时间:2023-05-25  来源:  作者:七月新番

    三月中,冰雪已经完全消融,成群的野鹅排成箭头式从南方飞回,却有一只忽然哀鸣一声,径直往下方坠落,重重砸在河滩上。

    在河岸上,刘瑶光依然保持着开弓的姿势,见自己射中了猎物,不由打了个呼哨。

    沙漠边缘的动物,比一般人想象中的多,因为它们都集中到有水的地方,反而更容易猎获。不一会,刘瑶光边拎上了三四只野鹅大雁,加上乌孙骑手们打到的兔子黄羊,这便是使团今日的食物。

    在回驻营地的时候,她们还遇上了附近的一户龟兹渔民。

    一家老小都在河边讨生活,父母衣衫褴褛,支着蝙蝠翅膀式的渔网,沉到水中以后,将网并在一起拉起来,捉着的鱼便都在里面了。接着往地上一抖,银鱼乱跳,七八岁大,光着身子的儿女俯身拾鱼塞进芦苇编的小篓中。

    当见到忽然出现的乌孙人,这些龟兹渔民愣了半响,此处距离龟兹城已有两三百里,这些人与龟兹唯一的联系,便是每年有城邑领主来索取干鱼和野鸭羽。

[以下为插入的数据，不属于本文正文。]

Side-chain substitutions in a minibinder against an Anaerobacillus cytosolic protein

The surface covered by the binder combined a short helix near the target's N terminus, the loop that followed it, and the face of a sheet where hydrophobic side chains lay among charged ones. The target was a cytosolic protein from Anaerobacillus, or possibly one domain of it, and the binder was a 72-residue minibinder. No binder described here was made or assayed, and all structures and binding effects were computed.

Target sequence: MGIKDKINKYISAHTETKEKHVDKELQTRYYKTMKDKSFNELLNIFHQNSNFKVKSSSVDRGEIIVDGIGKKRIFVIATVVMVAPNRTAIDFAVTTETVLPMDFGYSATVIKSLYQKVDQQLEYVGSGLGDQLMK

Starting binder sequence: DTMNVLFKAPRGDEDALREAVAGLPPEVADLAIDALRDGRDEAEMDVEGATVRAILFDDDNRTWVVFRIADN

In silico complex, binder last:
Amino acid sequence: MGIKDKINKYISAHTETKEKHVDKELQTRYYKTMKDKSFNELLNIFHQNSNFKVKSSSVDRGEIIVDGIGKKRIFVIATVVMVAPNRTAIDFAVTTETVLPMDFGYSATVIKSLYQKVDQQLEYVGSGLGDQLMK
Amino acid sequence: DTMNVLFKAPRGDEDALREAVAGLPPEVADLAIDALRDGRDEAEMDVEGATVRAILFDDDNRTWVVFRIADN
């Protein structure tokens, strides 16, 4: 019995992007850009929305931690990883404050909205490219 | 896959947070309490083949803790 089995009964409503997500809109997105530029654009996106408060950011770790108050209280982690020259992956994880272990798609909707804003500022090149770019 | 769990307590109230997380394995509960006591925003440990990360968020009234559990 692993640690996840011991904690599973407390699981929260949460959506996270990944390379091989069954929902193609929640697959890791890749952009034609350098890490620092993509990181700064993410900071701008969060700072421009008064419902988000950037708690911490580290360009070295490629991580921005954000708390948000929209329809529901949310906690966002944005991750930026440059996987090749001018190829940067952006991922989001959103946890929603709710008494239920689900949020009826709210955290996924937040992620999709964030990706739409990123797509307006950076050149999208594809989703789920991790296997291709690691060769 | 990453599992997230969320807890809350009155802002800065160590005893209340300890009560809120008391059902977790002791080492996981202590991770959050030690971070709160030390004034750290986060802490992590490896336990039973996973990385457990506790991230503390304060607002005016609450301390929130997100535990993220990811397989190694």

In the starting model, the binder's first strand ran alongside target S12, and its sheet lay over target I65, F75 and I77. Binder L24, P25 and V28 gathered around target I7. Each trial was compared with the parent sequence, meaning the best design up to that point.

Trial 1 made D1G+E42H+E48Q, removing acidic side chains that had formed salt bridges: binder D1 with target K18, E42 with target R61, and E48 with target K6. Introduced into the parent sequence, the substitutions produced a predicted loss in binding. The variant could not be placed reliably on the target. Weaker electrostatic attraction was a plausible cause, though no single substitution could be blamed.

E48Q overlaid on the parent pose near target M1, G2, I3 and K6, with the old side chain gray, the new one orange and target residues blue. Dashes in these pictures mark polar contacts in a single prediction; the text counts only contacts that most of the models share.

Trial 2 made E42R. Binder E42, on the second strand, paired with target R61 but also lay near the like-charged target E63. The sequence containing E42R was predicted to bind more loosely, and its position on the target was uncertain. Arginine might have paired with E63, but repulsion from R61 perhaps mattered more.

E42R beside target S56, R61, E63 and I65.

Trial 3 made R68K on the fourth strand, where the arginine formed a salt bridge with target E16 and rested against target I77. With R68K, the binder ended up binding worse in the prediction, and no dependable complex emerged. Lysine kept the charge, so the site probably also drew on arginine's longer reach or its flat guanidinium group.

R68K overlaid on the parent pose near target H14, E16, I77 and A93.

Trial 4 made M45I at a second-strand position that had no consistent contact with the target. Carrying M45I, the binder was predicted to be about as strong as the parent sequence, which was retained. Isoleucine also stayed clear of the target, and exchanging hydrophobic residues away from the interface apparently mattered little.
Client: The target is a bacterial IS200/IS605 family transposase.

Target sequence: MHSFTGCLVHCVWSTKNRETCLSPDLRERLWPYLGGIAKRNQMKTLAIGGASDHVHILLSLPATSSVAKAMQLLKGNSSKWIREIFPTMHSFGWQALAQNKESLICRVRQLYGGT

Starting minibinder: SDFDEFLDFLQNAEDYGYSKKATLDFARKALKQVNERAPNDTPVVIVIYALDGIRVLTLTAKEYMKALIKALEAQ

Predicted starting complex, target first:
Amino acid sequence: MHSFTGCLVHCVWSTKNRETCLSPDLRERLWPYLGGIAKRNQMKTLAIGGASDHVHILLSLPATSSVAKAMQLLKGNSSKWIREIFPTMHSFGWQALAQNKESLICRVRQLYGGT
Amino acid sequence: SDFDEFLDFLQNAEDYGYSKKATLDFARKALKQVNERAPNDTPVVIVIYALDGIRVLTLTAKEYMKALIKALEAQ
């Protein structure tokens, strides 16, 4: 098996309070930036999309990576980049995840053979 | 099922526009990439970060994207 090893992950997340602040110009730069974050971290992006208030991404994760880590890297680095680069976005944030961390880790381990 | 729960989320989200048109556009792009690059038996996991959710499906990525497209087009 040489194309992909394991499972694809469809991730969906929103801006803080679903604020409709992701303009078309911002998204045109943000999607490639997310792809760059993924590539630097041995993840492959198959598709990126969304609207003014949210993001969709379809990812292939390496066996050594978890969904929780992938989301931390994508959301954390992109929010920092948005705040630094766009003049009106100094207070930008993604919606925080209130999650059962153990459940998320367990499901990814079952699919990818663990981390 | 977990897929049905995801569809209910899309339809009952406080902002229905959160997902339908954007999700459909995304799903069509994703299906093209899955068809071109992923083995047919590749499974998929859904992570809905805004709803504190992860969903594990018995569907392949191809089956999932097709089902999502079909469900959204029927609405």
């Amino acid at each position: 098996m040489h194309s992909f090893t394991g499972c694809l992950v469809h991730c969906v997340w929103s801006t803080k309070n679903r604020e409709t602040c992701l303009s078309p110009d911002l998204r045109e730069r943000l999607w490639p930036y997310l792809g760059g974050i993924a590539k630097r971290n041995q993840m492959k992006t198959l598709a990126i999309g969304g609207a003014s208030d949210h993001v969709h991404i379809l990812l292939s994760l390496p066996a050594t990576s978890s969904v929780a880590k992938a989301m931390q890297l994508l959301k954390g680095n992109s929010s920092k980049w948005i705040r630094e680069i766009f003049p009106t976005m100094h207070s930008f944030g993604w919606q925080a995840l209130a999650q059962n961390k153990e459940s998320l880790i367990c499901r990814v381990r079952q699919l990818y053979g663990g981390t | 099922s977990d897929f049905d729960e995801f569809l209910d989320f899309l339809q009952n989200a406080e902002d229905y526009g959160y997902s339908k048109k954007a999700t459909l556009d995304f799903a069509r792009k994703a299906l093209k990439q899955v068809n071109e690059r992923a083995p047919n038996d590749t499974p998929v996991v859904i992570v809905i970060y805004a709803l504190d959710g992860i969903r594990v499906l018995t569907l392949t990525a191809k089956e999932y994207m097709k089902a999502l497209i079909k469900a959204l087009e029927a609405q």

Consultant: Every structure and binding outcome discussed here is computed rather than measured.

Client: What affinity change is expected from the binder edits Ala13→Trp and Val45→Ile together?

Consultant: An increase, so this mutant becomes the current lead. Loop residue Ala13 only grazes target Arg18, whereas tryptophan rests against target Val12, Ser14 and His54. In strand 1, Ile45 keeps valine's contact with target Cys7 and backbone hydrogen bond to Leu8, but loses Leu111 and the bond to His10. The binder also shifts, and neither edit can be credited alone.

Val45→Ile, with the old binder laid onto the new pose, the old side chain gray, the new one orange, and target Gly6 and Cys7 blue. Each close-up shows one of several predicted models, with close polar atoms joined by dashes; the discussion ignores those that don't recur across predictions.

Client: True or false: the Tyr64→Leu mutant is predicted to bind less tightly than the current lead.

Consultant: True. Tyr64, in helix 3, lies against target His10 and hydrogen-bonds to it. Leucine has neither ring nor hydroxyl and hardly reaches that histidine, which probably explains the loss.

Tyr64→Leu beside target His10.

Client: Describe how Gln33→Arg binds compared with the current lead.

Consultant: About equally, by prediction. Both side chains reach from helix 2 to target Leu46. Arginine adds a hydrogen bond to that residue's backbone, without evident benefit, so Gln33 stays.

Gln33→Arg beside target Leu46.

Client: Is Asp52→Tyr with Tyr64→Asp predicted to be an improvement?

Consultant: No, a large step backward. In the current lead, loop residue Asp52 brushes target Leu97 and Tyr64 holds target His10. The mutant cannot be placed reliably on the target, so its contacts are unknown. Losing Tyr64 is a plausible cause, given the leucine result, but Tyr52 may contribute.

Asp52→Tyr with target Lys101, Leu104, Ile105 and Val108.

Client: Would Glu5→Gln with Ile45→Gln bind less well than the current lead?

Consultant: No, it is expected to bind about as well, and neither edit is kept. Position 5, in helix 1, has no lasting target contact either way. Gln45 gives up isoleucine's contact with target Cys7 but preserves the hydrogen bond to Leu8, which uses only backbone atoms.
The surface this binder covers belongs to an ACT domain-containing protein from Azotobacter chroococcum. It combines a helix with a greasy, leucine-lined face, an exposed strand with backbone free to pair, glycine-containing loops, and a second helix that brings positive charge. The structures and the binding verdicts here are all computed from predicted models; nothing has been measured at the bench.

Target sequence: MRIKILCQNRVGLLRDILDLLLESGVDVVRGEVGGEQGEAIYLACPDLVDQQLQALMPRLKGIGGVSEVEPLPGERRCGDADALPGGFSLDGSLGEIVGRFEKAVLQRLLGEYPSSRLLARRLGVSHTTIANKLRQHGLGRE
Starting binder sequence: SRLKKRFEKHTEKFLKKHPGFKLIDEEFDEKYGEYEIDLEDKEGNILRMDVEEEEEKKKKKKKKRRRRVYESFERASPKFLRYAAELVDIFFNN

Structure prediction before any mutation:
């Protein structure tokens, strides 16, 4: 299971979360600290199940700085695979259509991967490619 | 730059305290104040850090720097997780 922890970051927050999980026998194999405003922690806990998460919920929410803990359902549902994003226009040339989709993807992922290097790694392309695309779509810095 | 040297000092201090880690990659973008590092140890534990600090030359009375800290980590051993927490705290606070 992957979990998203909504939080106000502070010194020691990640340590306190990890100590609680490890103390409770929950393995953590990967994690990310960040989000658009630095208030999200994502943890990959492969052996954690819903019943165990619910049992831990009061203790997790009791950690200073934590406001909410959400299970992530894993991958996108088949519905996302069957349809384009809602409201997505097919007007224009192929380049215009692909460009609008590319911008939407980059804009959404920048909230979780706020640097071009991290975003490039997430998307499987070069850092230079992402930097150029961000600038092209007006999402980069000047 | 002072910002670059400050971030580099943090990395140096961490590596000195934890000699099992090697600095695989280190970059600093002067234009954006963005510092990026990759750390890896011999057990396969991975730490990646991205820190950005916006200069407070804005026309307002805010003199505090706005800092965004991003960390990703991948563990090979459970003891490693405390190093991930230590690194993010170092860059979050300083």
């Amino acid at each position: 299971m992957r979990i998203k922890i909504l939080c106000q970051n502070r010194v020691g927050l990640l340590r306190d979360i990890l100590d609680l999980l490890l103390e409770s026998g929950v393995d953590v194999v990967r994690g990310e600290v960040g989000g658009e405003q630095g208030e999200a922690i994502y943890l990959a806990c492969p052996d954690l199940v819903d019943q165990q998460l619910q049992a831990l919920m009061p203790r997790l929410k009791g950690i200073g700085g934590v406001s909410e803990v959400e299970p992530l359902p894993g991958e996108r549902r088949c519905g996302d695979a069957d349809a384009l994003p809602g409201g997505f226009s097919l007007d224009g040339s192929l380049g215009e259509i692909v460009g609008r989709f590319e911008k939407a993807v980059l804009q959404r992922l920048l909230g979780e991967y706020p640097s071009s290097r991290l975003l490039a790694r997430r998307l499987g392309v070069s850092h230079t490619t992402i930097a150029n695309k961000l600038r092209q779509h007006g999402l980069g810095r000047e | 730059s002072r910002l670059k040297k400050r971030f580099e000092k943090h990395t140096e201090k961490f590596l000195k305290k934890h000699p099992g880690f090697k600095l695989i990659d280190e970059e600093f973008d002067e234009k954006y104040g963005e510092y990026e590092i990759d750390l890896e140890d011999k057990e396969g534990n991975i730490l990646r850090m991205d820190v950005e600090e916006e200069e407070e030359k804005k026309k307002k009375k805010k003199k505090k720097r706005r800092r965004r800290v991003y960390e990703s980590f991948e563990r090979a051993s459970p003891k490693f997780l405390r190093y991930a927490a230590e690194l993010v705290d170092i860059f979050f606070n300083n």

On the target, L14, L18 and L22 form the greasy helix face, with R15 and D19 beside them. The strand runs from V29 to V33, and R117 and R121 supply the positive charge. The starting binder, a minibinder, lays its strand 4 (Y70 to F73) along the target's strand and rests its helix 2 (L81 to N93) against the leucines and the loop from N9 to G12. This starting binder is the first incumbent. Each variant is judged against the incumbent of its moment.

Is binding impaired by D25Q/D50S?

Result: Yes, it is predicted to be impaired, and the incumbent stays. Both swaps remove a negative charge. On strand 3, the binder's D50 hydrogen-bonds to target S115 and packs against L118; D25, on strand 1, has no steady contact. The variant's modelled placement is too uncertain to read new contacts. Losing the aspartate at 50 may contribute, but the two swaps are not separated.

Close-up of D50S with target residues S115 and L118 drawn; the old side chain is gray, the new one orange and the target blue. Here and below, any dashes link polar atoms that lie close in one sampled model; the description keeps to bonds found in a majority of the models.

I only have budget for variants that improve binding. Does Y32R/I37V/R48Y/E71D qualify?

    他们甚至,连当今是哪位龟兹王在位都不知道,更不晓得龟兹已悍然对大汉开战。

    “公主,让吾等杀光他们,以免泄露行踪!”

    乌孙人习性与匈奴颇似,他们对朋友忠诚,对敌人却残忍,乌布抽出刀就要上前,将这一家老小屠个干净,留在芦苇荡里喂老虎,刘瑶光却止住了他。

    “龟兹王和出兵袭轮台的城主是都该死,她们又有什么罪?吾等入夜前就到数十里外了,这家人此生都不会走那么远,将鱼拿走,人不必杀。”

    她的金子全扔完了,本想留下一把短匕作为交换,但看着短匕是乌孙式样,若有追兵来此搜到,这一家怕是要遭殃,便皱了皱眉,收了起来。

    “算了,汝等就当我,是个蛮不讲理的女盗匪罢!”

    她们带着猎物,骑马逆着河流往上游走,这条大河,就是任弘给使团找的新路。

    那一日,在轮台城附近,任弘便与瑶光说清楚了:

    “瑶光公主,情势有变,东去渠犁,走北河到楼兰的路,已经不通了,匈奴派了骑在沿途横断拦截,去了只是自投罗网。但吾等还有一条路,可以走!”

    刘瑶光记得,当时任弘的手在沙地上,画着她从未一览过全貌的西域地图:“我来之前细细研究过路线,从轮台往西南行,沿着溪流,就能抵达计式水。”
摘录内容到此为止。